The first step in the analysis was to transform the raw meter location and address data supplied by the client into the distance-weighted network required by the TSP algorithm. This required geocoding point locations onto the linear street network, and then computing the network distance between pairs of locations. To accomplish this, the data was processed using two open-source tools, PostGIS and JUMP. PostGIS is an extension to the PostgreSQL database engine that allows storage and manipulation of spatial data. JUMP is a desktop GIS application for visualizing and processing geospatial data. Refractions maintains or contributes to both of these projects.
The powerful spatial processing capabilities of PostGIS made it possible to do all the data transformations that were needed. To compute network distances, the PGRouting package for PostgreSQL was used.
JUMP was used primarily for visualizing the datasets that existed in the PostGIS environment. It also provided the ability to compute topology from a set of line strings.
The calculated routes being visualized in the JUMP package.

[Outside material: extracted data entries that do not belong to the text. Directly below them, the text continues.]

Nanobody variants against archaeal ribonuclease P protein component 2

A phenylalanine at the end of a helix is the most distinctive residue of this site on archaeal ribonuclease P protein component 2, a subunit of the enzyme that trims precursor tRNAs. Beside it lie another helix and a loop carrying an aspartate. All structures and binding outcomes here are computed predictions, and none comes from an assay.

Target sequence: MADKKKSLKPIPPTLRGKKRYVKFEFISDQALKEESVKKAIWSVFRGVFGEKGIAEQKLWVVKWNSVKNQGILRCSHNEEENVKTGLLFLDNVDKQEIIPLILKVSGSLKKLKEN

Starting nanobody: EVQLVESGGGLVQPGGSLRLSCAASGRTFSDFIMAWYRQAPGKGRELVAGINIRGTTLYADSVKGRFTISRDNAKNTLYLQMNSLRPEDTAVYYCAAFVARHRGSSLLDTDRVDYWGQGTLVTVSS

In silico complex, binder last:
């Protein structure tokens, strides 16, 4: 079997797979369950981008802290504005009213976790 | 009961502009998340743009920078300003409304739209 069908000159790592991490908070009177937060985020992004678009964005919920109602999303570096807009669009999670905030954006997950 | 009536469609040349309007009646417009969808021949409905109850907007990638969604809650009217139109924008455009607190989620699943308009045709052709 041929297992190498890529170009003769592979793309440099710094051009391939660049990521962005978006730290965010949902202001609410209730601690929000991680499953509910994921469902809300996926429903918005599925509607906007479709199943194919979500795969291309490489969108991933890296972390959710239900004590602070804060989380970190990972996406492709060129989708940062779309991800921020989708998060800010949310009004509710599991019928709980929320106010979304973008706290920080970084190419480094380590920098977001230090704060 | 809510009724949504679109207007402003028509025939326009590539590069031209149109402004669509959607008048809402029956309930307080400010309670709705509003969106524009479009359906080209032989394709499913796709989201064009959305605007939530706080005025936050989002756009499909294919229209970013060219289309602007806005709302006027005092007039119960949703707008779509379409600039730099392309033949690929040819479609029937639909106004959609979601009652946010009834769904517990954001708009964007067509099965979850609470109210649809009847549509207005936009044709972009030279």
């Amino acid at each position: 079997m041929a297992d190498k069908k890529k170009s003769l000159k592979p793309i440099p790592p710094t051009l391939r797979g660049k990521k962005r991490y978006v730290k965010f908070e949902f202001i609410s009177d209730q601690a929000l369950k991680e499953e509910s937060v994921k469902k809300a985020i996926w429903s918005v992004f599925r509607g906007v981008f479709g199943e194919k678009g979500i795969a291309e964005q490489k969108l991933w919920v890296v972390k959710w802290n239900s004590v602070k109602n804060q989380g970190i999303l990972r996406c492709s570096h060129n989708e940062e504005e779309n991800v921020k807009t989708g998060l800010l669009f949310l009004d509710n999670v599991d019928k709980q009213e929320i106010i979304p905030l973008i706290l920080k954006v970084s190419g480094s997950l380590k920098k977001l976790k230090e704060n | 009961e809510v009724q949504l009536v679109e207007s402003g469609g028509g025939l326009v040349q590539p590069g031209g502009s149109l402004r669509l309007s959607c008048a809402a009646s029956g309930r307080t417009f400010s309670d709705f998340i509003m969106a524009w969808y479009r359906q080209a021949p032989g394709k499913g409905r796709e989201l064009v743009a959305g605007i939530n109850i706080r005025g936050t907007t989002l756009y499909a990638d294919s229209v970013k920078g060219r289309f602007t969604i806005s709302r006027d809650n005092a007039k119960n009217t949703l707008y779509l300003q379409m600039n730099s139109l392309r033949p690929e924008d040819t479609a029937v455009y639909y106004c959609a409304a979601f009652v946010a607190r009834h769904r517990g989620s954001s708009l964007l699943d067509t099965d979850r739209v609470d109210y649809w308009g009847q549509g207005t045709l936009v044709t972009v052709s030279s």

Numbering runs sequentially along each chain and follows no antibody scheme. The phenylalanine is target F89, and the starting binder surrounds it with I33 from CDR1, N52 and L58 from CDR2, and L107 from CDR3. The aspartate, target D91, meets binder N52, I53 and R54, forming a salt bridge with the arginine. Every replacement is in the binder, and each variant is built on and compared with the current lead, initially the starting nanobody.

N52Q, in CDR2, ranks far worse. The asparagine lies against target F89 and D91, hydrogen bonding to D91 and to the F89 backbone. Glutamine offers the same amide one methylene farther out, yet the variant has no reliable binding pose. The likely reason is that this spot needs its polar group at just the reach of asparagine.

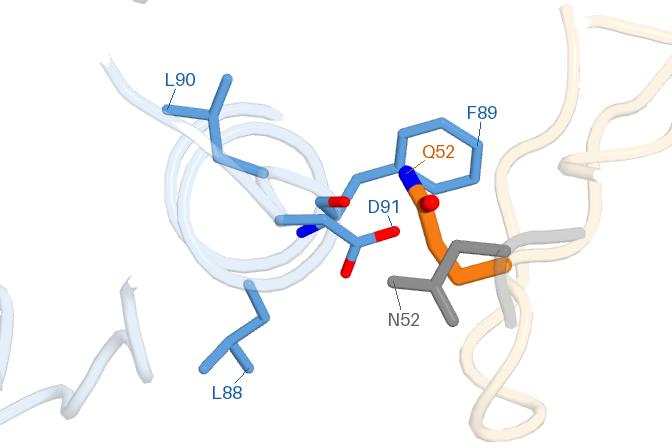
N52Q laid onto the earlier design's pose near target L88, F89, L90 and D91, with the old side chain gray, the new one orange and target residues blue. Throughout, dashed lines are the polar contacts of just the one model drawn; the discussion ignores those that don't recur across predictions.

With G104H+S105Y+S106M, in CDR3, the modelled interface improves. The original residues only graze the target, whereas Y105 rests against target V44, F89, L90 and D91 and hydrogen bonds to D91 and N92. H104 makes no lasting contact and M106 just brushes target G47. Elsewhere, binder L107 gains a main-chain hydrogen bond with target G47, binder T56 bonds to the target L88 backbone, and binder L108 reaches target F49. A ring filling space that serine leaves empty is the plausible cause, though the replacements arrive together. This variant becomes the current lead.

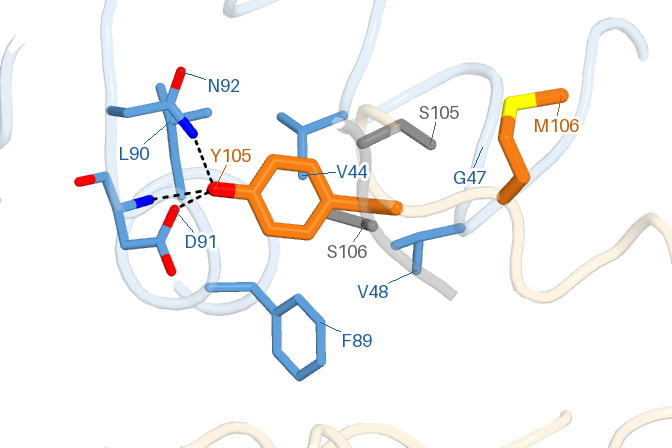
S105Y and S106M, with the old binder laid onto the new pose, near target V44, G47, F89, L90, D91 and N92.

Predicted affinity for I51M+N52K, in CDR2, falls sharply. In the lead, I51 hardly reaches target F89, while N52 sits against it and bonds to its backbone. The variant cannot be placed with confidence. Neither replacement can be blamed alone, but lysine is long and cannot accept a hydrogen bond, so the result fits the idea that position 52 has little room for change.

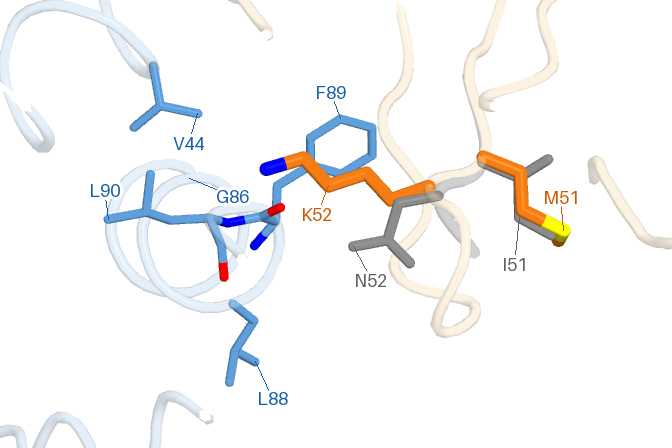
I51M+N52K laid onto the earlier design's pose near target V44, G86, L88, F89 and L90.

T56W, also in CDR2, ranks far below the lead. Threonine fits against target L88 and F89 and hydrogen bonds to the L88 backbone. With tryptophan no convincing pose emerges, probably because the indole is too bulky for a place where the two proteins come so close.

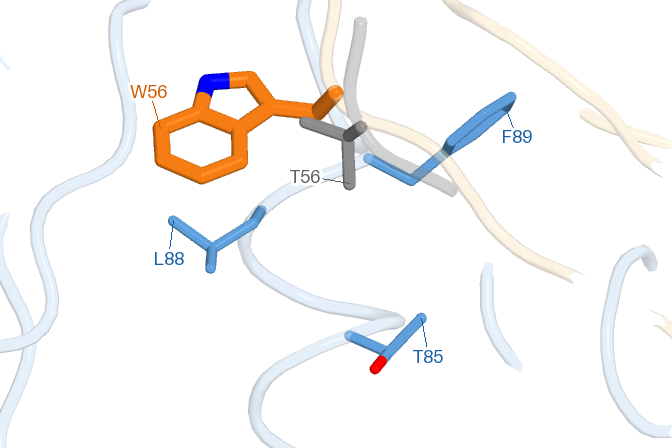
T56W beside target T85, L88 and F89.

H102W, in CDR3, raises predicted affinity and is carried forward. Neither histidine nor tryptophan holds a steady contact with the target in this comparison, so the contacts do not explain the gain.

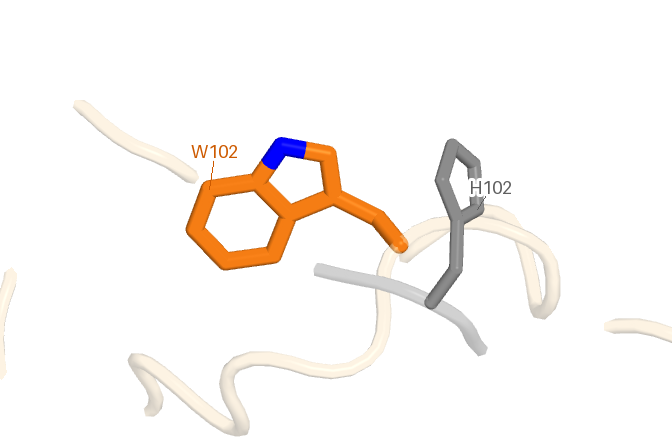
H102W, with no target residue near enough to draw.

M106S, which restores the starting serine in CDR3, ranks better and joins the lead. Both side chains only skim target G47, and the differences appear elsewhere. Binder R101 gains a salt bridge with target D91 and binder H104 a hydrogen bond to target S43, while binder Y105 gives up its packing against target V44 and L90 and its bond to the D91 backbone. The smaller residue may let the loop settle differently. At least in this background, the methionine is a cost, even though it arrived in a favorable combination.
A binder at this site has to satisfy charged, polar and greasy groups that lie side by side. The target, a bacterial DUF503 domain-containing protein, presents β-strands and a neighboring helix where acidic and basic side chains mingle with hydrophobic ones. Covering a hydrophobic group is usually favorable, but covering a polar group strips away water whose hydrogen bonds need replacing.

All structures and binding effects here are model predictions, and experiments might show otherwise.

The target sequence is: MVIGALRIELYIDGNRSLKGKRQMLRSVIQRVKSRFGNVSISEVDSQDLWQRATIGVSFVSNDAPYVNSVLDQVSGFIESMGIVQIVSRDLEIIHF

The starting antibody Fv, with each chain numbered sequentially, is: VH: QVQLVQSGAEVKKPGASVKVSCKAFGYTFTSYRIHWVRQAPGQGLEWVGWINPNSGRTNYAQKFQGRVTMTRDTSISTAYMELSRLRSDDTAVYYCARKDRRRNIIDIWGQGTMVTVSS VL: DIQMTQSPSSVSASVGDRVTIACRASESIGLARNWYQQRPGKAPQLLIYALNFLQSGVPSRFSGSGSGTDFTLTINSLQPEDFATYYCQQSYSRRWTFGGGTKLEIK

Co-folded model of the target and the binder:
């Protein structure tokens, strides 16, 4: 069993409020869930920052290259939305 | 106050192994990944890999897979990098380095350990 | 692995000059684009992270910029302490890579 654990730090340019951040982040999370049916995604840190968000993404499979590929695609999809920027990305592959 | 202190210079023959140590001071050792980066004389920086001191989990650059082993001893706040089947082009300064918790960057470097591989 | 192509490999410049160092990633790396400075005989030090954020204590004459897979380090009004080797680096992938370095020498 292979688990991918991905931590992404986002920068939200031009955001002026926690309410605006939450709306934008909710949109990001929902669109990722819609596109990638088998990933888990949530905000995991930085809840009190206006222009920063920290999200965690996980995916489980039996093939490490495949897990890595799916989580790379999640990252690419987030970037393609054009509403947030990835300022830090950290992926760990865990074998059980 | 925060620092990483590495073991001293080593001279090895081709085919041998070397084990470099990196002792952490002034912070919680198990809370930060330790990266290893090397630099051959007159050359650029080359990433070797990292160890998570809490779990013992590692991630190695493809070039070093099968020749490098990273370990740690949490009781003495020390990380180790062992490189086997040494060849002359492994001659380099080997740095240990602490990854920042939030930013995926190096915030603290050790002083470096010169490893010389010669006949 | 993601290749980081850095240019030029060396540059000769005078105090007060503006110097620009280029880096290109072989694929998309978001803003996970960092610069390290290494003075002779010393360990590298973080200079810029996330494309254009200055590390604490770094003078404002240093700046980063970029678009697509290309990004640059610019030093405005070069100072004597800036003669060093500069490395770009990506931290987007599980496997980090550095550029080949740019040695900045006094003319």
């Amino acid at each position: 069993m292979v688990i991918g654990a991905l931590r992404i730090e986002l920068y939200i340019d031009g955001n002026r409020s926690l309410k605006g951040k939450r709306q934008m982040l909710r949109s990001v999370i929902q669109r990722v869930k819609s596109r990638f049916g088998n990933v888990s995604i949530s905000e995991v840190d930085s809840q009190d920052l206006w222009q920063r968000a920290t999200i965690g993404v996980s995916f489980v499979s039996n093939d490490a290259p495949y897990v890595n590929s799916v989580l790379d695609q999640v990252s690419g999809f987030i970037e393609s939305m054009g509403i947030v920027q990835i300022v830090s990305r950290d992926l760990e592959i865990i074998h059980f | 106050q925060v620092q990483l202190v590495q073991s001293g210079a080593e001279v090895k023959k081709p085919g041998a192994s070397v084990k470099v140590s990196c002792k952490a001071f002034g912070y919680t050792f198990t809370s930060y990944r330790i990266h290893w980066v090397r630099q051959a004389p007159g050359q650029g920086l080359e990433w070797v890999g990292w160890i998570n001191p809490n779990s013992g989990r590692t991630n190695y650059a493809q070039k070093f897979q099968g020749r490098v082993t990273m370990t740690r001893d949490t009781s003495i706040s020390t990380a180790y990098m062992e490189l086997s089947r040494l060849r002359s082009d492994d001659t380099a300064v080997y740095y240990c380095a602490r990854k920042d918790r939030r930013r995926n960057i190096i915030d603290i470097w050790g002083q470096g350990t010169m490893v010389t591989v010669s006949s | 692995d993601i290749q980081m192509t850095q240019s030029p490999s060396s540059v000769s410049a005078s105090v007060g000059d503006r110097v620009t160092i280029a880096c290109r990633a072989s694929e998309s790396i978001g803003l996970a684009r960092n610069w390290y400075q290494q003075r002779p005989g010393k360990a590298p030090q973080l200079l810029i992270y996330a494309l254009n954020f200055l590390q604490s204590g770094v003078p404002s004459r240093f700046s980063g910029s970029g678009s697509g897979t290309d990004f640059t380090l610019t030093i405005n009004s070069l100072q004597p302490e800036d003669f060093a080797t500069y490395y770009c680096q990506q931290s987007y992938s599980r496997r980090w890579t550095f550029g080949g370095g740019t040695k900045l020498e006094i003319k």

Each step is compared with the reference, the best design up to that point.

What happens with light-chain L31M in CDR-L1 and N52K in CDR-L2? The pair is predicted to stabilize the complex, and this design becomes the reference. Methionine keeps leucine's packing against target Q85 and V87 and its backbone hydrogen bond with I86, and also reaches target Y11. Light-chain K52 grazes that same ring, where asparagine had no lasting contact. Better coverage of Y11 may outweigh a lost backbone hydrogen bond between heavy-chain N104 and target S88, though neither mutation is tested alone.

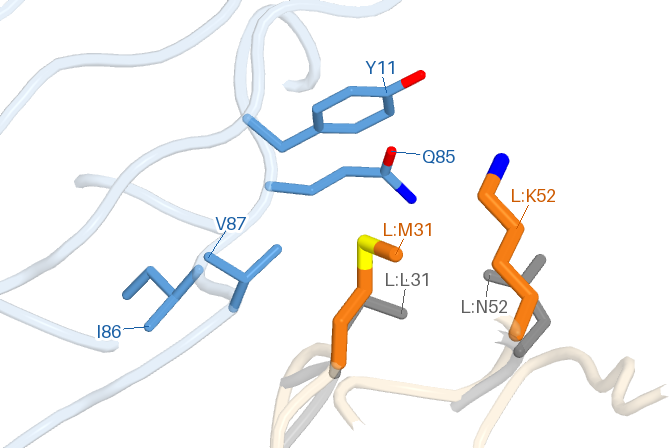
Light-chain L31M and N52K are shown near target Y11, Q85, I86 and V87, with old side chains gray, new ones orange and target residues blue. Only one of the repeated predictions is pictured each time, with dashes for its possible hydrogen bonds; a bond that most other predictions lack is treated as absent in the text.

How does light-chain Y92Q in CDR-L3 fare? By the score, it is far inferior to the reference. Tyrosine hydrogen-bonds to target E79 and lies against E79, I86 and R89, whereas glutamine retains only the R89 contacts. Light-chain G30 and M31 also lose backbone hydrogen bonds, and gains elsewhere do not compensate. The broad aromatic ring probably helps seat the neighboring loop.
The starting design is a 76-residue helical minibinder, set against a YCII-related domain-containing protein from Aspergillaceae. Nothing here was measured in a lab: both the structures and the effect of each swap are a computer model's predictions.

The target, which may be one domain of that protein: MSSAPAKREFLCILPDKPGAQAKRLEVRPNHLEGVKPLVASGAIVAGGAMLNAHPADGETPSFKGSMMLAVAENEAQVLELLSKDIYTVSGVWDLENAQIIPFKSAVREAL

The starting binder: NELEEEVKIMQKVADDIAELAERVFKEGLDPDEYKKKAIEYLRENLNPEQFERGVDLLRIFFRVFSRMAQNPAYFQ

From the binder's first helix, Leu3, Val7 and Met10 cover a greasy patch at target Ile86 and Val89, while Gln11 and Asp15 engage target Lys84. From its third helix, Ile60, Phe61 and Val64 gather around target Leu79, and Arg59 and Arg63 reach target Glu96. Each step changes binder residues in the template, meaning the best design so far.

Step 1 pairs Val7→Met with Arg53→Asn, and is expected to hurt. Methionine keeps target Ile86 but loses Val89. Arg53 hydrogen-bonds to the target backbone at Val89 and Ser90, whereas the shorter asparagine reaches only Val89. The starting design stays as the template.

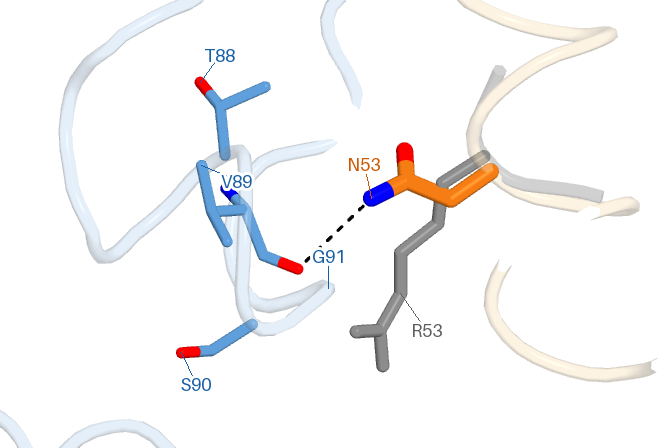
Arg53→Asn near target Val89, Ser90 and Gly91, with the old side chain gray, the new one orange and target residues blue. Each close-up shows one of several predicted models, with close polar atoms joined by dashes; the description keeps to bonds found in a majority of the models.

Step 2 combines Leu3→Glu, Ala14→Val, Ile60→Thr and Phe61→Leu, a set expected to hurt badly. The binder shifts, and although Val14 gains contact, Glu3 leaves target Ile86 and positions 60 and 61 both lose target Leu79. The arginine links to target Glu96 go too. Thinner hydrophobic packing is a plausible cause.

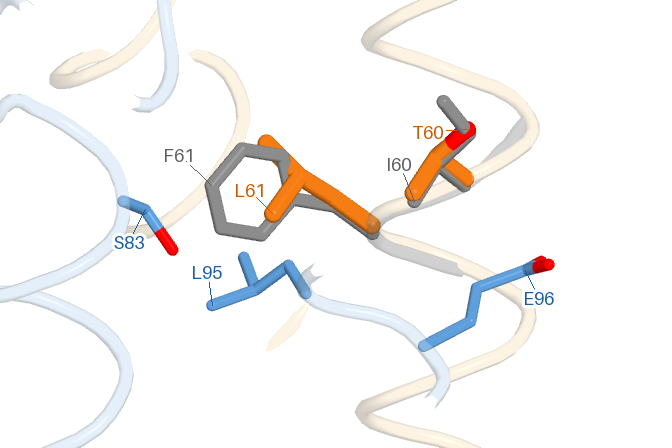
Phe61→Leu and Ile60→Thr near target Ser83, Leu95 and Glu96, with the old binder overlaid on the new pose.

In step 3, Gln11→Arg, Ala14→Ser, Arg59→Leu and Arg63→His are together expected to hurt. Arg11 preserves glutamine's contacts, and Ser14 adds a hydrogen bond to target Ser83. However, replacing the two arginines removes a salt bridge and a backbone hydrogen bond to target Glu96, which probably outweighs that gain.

To solve the core TSP problem, Refractions developed a custom solver using Genetic Algorithm technology. The solver takes as input an abstract graph representing the meters and the paths between them. Possible paths between pairs of meters are included as edges in the graph, with each edge having a weight proportional to the network distance between the meters it links. The solver finds a path through the graph that visits every meter at least once, and which has a near-minimum total path distance. To aid in tuning the application, additional tools were developed to show the results graphically and allow focusing on the most favorable solutions.
The Result
The result of the TSP solver is a route which visited every meter once and is guaranteed to have the shortest possible length. As a final step, Refractions mapped the computed route back onto the original street network map, using a custom visualization technique to clearly show the walking path.
Client Benefits
The City of Vancouver is very optimistic that the result computed by Refractions will be a significant improvement over their existing routes. They are currently field testing the optimized routes to calibrate them with what is actually possible to complete in a working day.